■ What is needed: Restate the listing that follows word for word, without its pictures.

■ Excerpted records:
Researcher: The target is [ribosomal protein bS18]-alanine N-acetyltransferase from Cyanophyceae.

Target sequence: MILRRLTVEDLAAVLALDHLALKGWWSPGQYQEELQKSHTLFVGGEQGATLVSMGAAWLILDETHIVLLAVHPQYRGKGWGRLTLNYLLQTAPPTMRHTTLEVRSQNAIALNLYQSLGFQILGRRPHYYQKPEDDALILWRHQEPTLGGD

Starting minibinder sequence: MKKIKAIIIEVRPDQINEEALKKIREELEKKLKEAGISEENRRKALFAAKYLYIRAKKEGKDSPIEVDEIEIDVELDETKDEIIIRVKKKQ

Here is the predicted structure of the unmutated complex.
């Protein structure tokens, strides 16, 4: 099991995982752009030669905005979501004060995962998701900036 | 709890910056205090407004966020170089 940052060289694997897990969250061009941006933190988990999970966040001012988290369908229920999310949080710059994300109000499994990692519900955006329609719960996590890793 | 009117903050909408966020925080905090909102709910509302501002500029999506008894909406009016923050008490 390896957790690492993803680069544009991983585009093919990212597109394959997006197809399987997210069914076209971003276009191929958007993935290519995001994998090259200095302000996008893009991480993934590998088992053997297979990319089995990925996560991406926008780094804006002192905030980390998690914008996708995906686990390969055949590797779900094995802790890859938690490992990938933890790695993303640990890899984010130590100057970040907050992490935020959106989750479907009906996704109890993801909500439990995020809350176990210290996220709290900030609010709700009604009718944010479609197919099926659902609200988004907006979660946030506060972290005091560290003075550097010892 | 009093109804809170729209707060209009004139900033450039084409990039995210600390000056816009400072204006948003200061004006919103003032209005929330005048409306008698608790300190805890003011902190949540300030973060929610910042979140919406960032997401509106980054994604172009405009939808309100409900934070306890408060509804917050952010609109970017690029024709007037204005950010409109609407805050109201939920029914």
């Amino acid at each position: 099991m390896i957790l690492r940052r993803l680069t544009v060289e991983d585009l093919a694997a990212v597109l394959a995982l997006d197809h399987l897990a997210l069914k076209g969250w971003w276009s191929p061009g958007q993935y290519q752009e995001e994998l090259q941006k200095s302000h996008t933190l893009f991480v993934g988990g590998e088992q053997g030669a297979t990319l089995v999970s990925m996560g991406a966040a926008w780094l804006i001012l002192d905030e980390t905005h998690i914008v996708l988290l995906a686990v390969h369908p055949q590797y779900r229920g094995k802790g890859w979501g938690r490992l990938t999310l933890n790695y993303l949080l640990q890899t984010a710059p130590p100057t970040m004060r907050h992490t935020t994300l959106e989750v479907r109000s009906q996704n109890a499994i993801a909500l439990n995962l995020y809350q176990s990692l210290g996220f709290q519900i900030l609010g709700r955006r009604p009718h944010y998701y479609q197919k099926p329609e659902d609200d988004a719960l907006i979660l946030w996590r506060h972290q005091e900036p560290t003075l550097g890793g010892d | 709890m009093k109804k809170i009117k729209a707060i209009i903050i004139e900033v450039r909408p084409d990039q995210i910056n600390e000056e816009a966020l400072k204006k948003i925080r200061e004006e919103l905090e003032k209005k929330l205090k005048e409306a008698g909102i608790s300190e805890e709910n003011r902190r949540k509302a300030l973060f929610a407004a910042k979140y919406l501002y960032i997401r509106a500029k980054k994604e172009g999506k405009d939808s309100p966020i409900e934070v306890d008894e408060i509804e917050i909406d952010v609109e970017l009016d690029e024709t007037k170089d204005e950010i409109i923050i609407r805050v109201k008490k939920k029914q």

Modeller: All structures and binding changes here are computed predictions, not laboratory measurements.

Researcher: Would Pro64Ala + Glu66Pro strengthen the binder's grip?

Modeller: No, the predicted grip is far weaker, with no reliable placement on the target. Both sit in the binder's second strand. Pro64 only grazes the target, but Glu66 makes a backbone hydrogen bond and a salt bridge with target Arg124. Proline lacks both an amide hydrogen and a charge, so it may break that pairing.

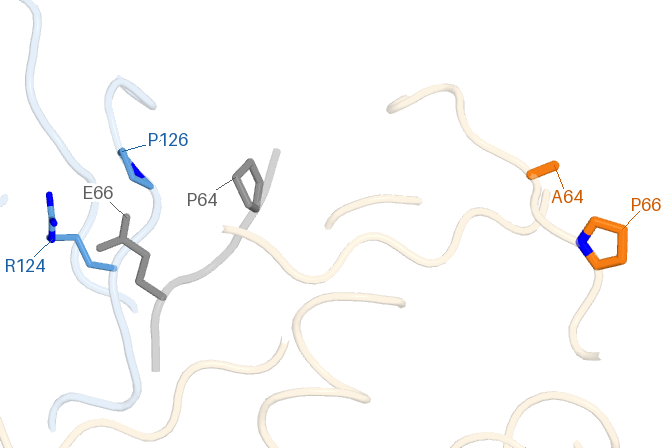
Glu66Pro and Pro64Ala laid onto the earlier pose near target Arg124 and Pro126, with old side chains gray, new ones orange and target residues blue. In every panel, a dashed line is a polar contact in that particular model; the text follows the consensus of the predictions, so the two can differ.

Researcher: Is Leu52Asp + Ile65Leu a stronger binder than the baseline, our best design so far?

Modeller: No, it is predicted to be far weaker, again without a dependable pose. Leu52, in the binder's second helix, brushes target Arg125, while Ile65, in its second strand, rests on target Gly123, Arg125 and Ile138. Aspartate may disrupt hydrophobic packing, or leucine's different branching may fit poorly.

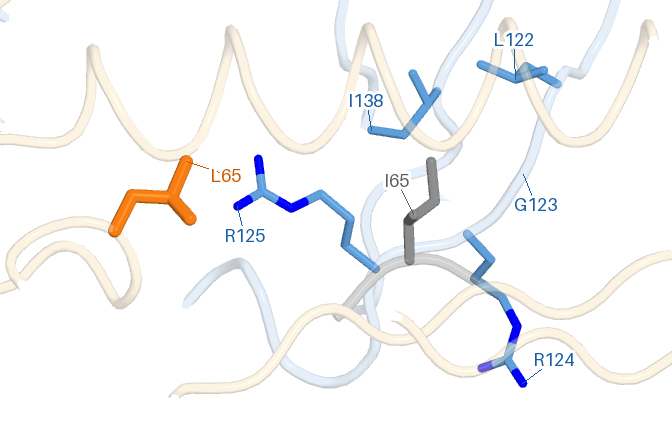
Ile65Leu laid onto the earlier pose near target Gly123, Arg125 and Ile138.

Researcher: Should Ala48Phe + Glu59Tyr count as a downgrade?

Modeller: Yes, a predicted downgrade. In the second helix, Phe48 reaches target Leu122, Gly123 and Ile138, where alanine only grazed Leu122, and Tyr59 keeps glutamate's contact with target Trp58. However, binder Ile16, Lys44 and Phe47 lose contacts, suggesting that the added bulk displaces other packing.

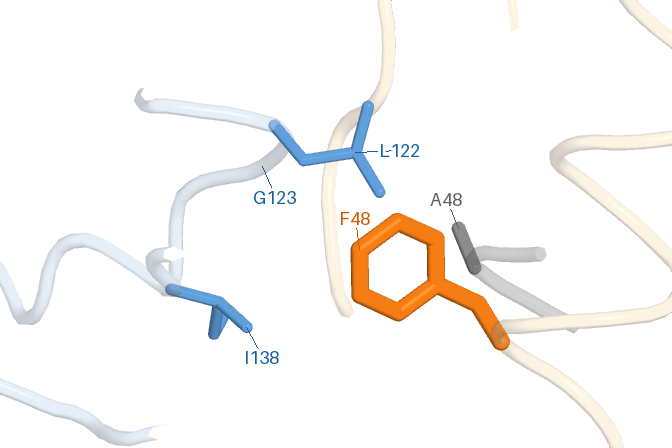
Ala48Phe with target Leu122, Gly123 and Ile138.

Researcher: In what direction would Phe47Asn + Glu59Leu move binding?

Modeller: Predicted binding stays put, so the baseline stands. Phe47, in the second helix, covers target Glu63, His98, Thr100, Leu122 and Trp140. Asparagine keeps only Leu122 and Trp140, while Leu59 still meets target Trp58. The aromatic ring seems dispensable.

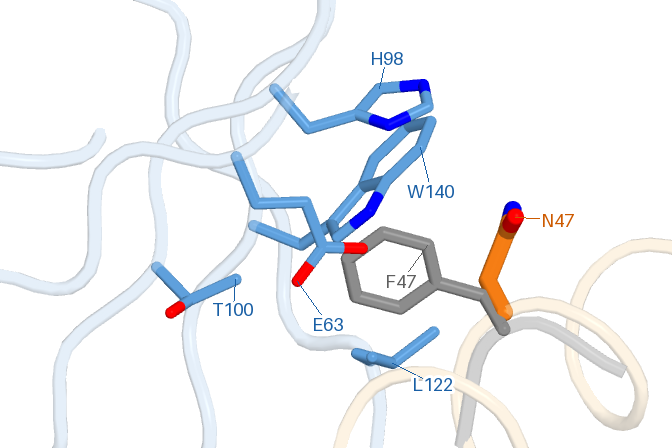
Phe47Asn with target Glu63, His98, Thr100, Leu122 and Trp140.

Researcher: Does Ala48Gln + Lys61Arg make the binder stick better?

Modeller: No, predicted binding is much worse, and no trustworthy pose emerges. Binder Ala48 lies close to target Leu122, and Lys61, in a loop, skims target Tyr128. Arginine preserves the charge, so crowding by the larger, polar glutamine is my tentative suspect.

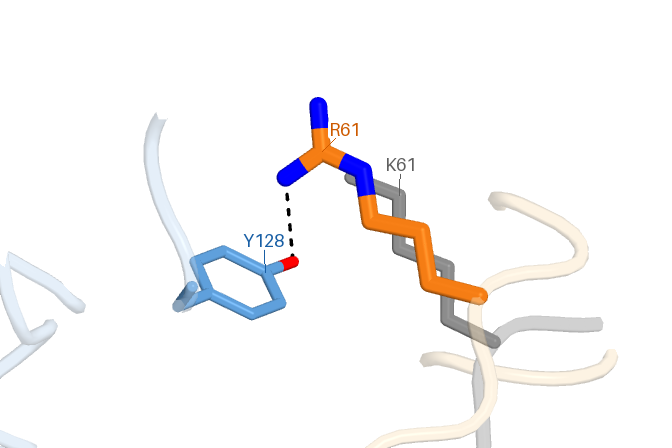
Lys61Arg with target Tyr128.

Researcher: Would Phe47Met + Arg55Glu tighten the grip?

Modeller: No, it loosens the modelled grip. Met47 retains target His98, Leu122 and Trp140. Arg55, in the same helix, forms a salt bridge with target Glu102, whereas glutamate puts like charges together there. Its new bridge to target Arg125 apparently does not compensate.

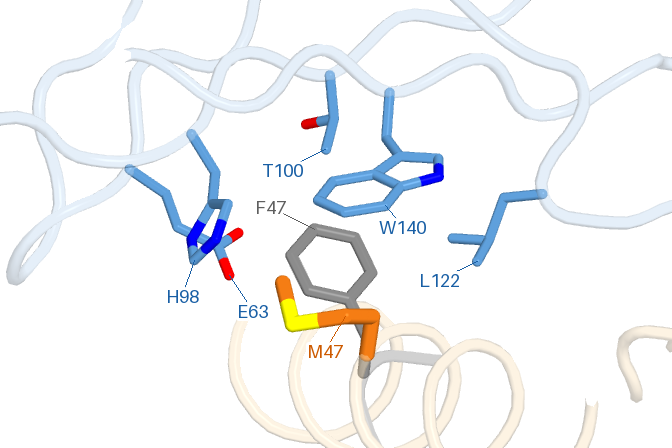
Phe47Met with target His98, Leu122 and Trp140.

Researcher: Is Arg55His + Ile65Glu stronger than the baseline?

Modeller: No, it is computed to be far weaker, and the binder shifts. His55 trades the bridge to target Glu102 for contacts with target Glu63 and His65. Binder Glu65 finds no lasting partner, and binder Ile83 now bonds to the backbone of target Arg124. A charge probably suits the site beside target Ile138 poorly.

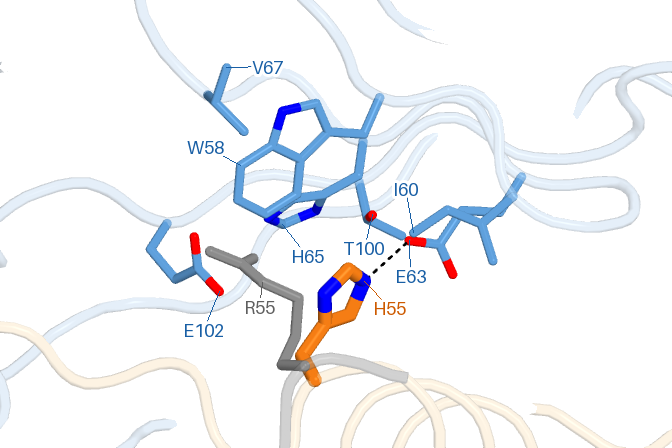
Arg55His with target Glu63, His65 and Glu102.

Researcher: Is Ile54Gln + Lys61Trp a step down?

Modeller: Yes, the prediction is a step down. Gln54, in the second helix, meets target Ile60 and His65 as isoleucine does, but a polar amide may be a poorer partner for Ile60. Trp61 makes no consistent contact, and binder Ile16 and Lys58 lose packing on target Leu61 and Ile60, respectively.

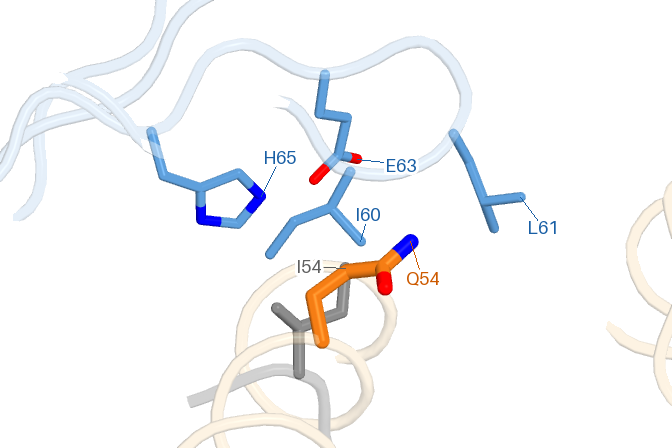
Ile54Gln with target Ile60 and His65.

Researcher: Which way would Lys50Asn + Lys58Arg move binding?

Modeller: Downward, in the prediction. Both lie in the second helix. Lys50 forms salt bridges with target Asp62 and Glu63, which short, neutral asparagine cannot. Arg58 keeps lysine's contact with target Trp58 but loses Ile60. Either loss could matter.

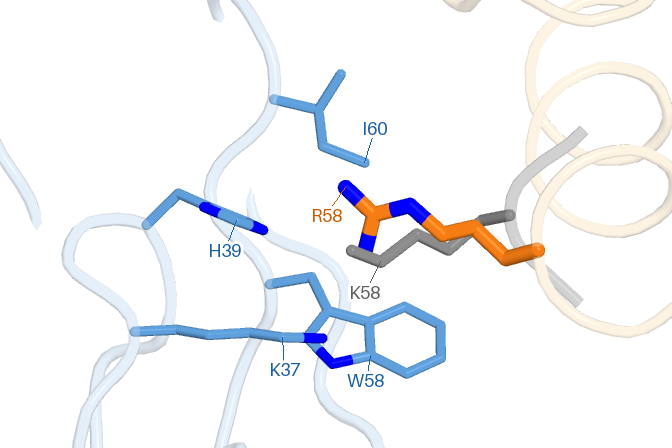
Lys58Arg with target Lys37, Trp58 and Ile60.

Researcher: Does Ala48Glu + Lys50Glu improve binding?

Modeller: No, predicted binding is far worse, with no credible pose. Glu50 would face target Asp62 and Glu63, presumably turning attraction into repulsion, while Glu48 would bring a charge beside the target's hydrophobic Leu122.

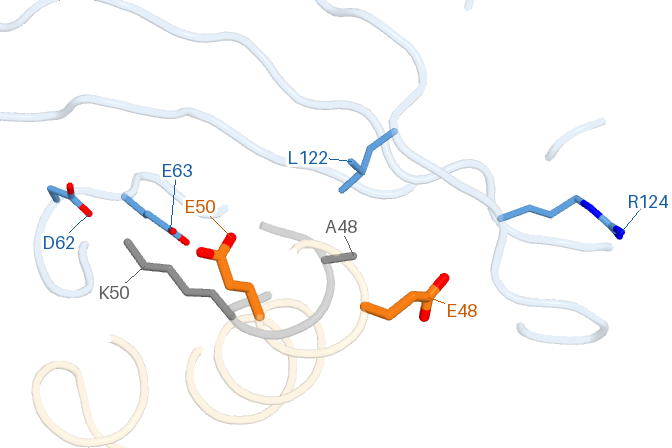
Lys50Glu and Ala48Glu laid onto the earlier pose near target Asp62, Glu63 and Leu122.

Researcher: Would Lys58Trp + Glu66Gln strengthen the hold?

■ Task solution:
Researcher: The target is [ribosomal protein bS18]-alanine N-acetyltransferase from Cyanophyceae.

Target sequence: MILRRLTVEDLAAVLALDHLALKGWWSPGQYQEELQKSHTLFVGGEQGATLVSMGAAWLILDETHIVLLAVHPQYRGKGWGRLTLNYLLQTAPPTMRHTTLEVRSQNAIALNLYQSLGFQILGRRPHYYQKPEDDALILWRHQEPTLGGD

Starting minibinder sequence: MKKIKAIIIEVRPDQINEEALKKIREELEKKLKEAGISEENRRKALFAAKYLYIRAKKEGKDSPIEVDEIEIDVELDETKDEIIIRVKKKQ

Here is the predicted structure of the unmutated complex.
């Protein structure tokens, strides 16, 4: 099991995982752009030669905005979501004060995962998701900036 | 709890910056205090407004966020170089 940052060289694997897990969250061009941006933190988990999970966040001012988290369908229920999310949080710059994300109000499994990692519900955006329609719960996590890793 | 009117903050909408966020925080905090909102709910509302501002500029999506008894909406009016923050008490 390896957790690492993803680069544009991983585009093919990212597109394959997006197809399987997210069914076209971003276009191929958007993935290519995001994998090259200095302000996008893009991480993934590998088992053997297979990319089995990925996560991406926008780094804006002192905030980390998690914008996708995906686990390969055949590797779900094995802790890859938690490992990938933890790695993303640990890899984010130590100057970040907050992490935020959106989750479907009906996704109890993801909500439990995020809350176990210290996220709290900030609010709700009604009718944010479609197919099926659902609200988004907006979660946030506060972290005091560290003075550097010892 | 009093109804809170729209707060209009004139900033450039084409990039995210600390000056816009400072204006948003200061004006919103003032209005929330005048409306008698608790300190805890003011902190949540300030973060929610910042979140919406960032997401509106980054994604172009405009939808309100409900934070306890408060509804917050952010609109970017690029024709007037204005950010409109609407805050109201939920029914």
């Amino acid at each position: 099991m390896i957790l690492r940052r993803l680069t544009v060289e991983d585009l093919a694997a990212v597109l394959a995982l997006d197809h399987l897990a997210l069914k076209g969250w971003w276009s191929p061009g958007q993935y290519q752009e995001e994998l090259q941006k200095s302000h996008t933190l893009f991480v993934g988990g590998e088992q053997g030669a297979t990319l089995v999970s990925m996560g991406a966040a926008w780094l804006i001012l002192d905030e980390t905005h998690i914008v996708l988290l995906a686990v390969h369908p055949q590797y779900r229920g094995k802790g890859w979501g938690r490992l990938t999310l933890n790695y993303l949080l640990q890899t984010a710059p130590p100057t970040m004060r907050h992490t935020t994300l959106e989750v479907r109000s009906q996704n109890a499994i993801a909500l439990n995962l995020y809350q176990s990692l210290g996220f709290q519900i900030l609010g709700r955006r009604p009718h944010y998701y479609q197919k099926p329609e659902d609200d988004a719960l907006i979660l946030w996590r506060h972290q005091e900036p560290t003075l550097g890793g010892d | 709890m009093k109804k809170i009117k729209a707060i209009i903050i004139e900033v450039r909408p084409d990039q995210i910056n600390e000056e816009a966020l400072k204006k948003i925080r200061e004006e919103l905090e003032k209005k929330l205090k005048e409306a008698g909102i608790s300190e805890e709910n003011r902190r949540k509302a300030l973060f929610a407004a910042k979140y919406l501002y960032i997401r509106a500029k980054k994604e172009g999506k405009d939808s309100p966020i409900e934070v306890d008894e408060i509804e917050i909406d952010v609109e970017l009016d690029e024709t007037k170089d204005e950010i409109i923050i609407r805050v109201k008490k939920k029914q």

Modeller: All structures and binding changes here are computed predictions, not laboratory measurements.

Researcher: Would Pro64Ala + Glu66Pro strengthen the binder's grip?

Modeller: No, the predicted grip is far weaker, with no reliable placement on the target. Both sit in the binder's second strand. Pro64 only grazes the target, but Glu66 makes a backbone hydrogen bond and a salt bridge with target Arg124. Proline lacks both an amide hydrogen and a charge, so it may break that pairing.

Glu66Pro and Pro64Ala laid onto the earlier pose near target Arg124 and Pro126, with old side chains gray, new ones orange and target residues blue. In every panel, a dashed line is a polar contact in that particular model; the text follows the consensus of the predictions, so the two can differ.

Researcher: Is Leu52Asp + Ile65Leu a stronger binder than the baseline, our best design so far?

Modeller: No, it is predicted to be far weaker, again without a dependable pose. Leu52, in the binder's second helix, brushes target Arg125, while Ile65, in its second strand, rests on target Gly123, Arg125 and Ile138. Aspartate may disrupt hydrophobic packing, or leucine's different branching may fit poorly.

Ile65Leu laid onto the earlier pose near target Gly123, Arg125 and Ile138.

Researcher: Should Ala48Phe + Glu59Tyr count as a downgrade?

Modeller: Yes, a predicted downgrade. In the second helix, Phe48 reaches target Leu122, Gly123 and Ile138, where alanine only grazed Leu122, and Tyr59 keeps glutamate's contact with target Trp58. However, binder Ile16, Lys44 and Phe47 lose contacts, suggesting that the added bulk displaces other packing.

Ala48Phe with target Leu122, Gly123 and Ile138.

Researcher: In what direction would Phe47Asn + Glu59Leu move binding?

Modeller: Predicted binding stays put, so the baseline stands. Phe47, in the second helix, covers target Glu63, His98, Thr100, Leu122 and Trp140. Asparagine keeps only Leu122 and Trp140, while Leu59 still meets target Trp58. The aromatic ring seems dispensable.

Phe47Asn with target Glu63, His98, Thr100, Leu122 and Trp140.

Researcher: Does Ala48Gln + Lys61Arg make the binder stick better?

Modeller: No, predicted binding is much worse, and no trustworthy pose emerges. Binder Ala48 lies close to target Leu122, and Lys61, in a loop, skims target Tyr128. Arginine preserves the charge, so crowding by the larger, polar glutamine is my tentative suspect.

Lys61Arg with target Tyr128.

Researcher: Would Phe47Met + Arg55Glu tighten the grip?

Modeller: No, it loosens the modelled grip. Met47 retains target His98, Leu122 and Trp140. Arg55, in the same helix, forms a salt bridge with target Glu102, whereas glutamate puts like charges together there. Its new bridge to target Arg125 apparently does not compensate.

Phe47Met with target His98, Leu122 and Trp140.

Researcher: Is Arg55His + Ile65Glu stronger than the baseline?

Modeller: No, it is computed to be far weaker, and the binder shifts. His55 trades the bridge to target Glu102 for contacts with target Glu63 and His65. Binder Glu65 finds no lasting partner, and binder Ile83 now bonds to the backbone of target Arg124. A charge probably suits the site beside target Ile138 poorly.

Arg55His with target Glu63, His65 and Glu102.

Researcher: Is Ile54Gln + Lys61Trp a step down?

Modeller: Yes, the prediction is a step down. Gln54, in the second helix, meets target Ile60 and His65 as isoleucine does, but a polar amide may be a poorer partner for Ile60. Trp61 makes no consistent contact, and binder Ile16 and Lys58 lose packing on target Leu61 and Ile60, respectively.

Ile54Gln with target Ile60 and His65.

Researcher: Which way would Lys50Asn + Lys58Arg move binding?

Modeller: Downward, in the prediction. Both lie in the second helix. Lys50 forms salt bridges with target Asp62 and Glu63, which short, neutral asparagine cannot. Arg58 keeps lysine's contact with target Trp58 but loses Ile60. Either loss could matter.

Lys58Arg with target Lys37, Trp58 and Ile60.

Researcher: Does Ala48Glu + Lys50Glu improve binding?

Modeller: No, predicted binding is far worse, with no credible pose. Glu50 would face target Asp62 and Glu63, presumably turning attraction into repulsion, while Glu48 would bring a charge beside the target's hydrophobic Leu122.

Lys50Glu and Ala48Glu laid onto the earlier pose near target Asp62, Glu63 and Leu122.

Researcher: Would Lys58Trp + Glu66Gln strengthen the hold?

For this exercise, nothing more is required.